Skin is the first protection of human body. It is always challenged by a range of external factors, resulting in the wounds of skin. Hydrogel, as a dressing with multiple advantages, causes increasing interests or the applications in wound treatment. However, the function and importance of micro-environment of wound region are frequently neglected. In this study, we successfully developed a chemokine loaded biomimetic hydrogel as a functional reservoir to stimulate the rapid in situ recruitment of BMSCs for fast wound repair and regeneration. The biomimetic hydrogel was fabricated by using the Polyvinyl alcohol (PVA) combined with chitosan (CS) as the hybrid materials. The fabricated hydrogel possesses many features such as the porous structure, high swelling rate and moisture retention property. More importantly, the incorporated chemokine could be released with a sustained manner from the hydrogel and recruited the bone marrow mesenchymal stem cells (BMSCs) significantly both in vitro & in vivo. Moreover, the hydrogel was demonstrated to be highly biocompatible to the skin tissue without any side effect or irritation observed. Topical delivery of chemokine by the biomimetic PVA/CS hybrid material based hydrogel is demonstrated as a promising carrier to accelerate wound repair and regeneration without inducing scar formation and any other negative complications. The PVA/CS/SDF-1 hydrogel was shown a novel therapeutic system for wound therapy.
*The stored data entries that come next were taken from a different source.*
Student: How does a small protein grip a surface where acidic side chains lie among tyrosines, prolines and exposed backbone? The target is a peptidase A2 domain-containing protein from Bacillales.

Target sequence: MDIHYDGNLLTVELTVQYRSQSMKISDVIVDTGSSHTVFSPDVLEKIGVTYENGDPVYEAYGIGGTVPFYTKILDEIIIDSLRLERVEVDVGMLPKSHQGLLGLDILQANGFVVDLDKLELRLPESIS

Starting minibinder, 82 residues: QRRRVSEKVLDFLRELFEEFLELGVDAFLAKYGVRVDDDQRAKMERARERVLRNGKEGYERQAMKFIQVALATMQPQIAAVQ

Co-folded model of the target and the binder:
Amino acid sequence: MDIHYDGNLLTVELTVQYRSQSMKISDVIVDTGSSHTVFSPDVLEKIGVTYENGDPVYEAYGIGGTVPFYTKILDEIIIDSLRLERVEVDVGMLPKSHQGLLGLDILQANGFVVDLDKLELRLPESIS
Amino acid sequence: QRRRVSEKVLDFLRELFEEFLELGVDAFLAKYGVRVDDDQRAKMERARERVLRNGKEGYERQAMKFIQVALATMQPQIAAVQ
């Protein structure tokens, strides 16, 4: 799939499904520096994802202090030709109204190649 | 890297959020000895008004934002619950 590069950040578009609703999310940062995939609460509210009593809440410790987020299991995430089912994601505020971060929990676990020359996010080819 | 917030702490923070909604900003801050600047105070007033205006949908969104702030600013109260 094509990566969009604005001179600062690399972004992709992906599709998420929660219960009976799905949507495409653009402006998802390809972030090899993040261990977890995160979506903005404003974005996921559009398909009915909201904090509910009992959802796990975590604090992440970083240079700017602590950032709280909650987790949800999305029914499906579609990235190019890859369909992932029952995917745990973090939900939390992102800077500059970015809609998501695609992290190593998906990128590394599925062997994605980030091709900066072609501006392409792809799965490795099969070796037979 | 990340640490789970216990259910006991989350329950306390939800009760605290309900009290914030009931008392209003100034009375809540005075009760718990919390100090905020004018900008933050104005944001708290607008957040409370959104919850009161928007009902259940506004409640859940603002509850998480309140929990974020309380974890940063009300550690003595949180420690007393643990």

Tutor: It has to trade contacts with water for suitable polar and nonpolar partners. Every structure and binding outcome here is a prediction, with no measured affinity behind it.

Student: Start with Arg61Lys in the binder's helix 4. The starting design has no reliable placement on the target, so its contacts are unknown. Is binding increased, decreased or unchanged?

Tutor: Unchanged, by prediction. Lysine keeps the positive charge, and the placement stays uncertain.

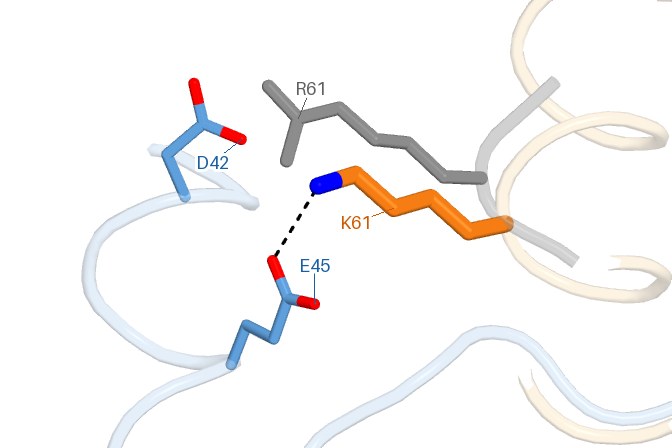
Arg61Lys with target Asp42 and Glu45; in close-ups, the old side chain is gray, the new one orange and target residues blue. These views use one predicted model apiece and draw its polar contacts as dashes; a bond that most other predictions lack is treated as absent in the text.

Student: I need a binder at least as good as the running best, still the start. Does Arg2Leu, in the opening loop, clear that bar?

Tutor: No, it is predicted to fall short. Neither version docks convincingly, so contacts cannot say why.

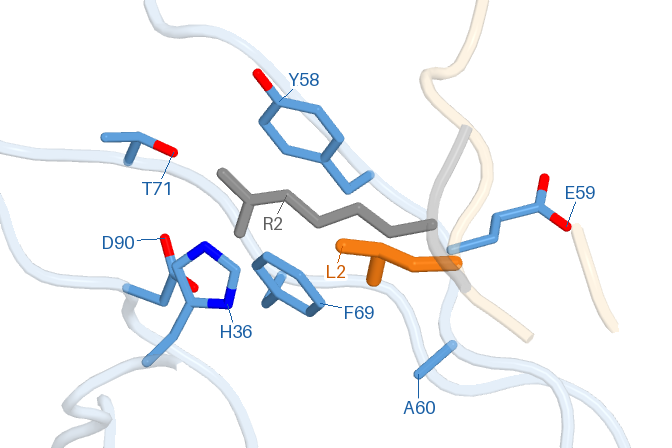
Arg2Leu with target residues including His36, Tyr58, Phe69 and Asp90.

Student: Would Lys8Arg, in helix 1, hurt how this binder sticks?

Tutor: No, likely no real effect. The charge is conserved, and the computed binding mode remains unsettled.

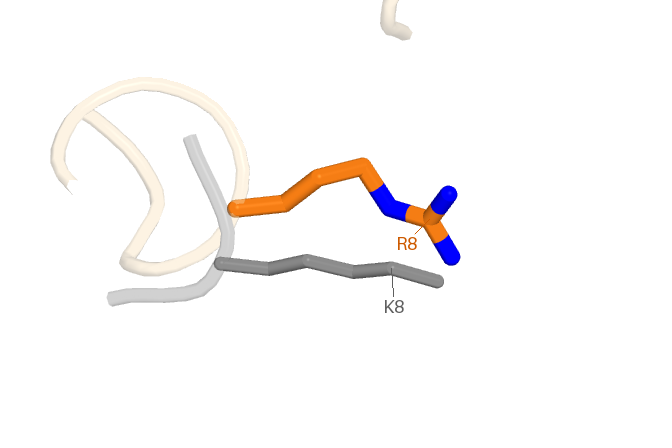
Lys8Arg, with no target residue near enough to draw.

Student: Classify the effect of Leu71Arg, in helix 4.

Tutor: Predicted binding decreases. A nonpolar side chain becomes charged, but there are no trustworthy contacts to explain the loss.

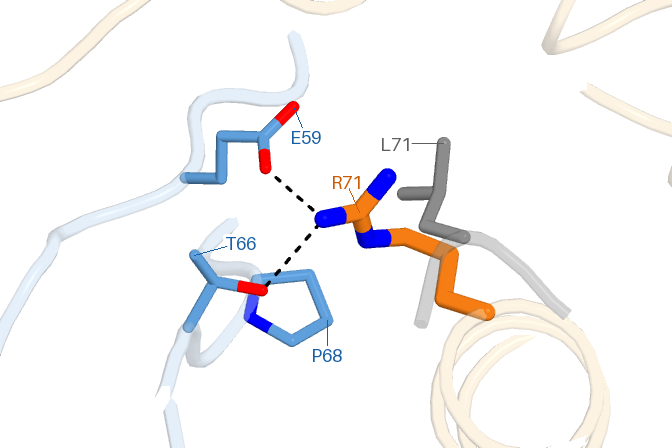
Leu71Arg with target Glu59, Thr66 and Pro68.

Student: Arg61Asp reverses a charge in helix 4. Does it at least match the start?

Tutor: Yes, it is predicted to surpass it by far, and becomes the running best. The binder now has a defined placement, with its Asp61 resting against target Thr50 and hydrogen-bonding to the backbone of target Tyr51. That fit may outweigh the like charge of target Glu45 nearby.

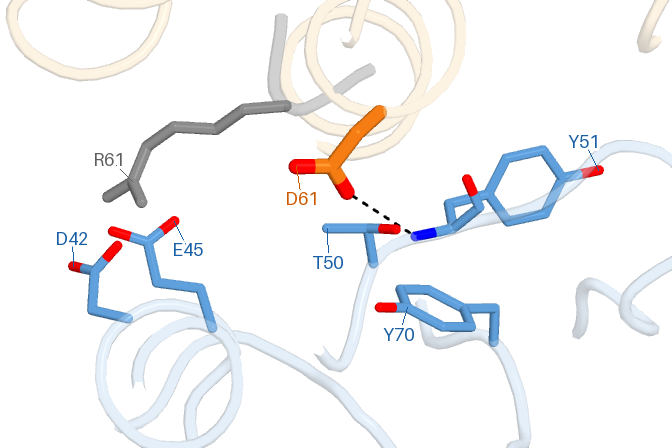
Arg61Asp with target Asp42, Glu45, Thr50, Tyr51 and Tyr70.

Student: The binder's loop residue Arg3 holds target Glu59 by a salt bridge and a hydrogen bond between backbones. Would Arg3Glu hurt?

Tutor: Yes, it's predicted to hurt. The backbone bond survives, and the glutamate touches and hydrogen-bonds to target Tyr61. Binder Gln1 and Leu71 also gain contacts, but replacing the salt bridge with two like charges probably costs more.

Periplaneta Americana L. as a novel therapeutics accelerates wound repair and regeneration.

Kangfuxin (KFX) is the ethanol extract of Periplaneta Americana L., which has been widely used in Traditional Chinese Medicine for the treatment of injury in clinic with a long history. However, the biological influence of KFX in the different wound stages was not investigated comprehensively yet. This study aims to investigate the influence of KFX in the various wound healing activities with cellular and animal models, including the influence of KFX in 1) proliferation and cells cycle of kerationcytes and fibroblasts; 2) migration and chemotaxis of these skin cells; 3) secretion of EGF and VEGF; 4) the healing rate; 5) synthesis and deposition of different types of collagen; 6) as well as the pro-angiogenesis effect. KFX was shown to/for 1) promote the kerationcytes proliferation and regulate the cells cycle of skin fibroblasts significantly; 2) obviously stimulate the migration of kerationcytes and chemotaxis of fibroblasts; 3) the trend to promote EGF and VEGF secretion both in vitro & in vivo; 4) accelerate the wound closure, collagen synthesis and angiogenesis. KFX was demonstrated to accelerate wound healing and improve the healing quality by multiple regulation. Results of this study provide the comprehensive evidence for the application of KFX as a novel therapeutics for wound treatment.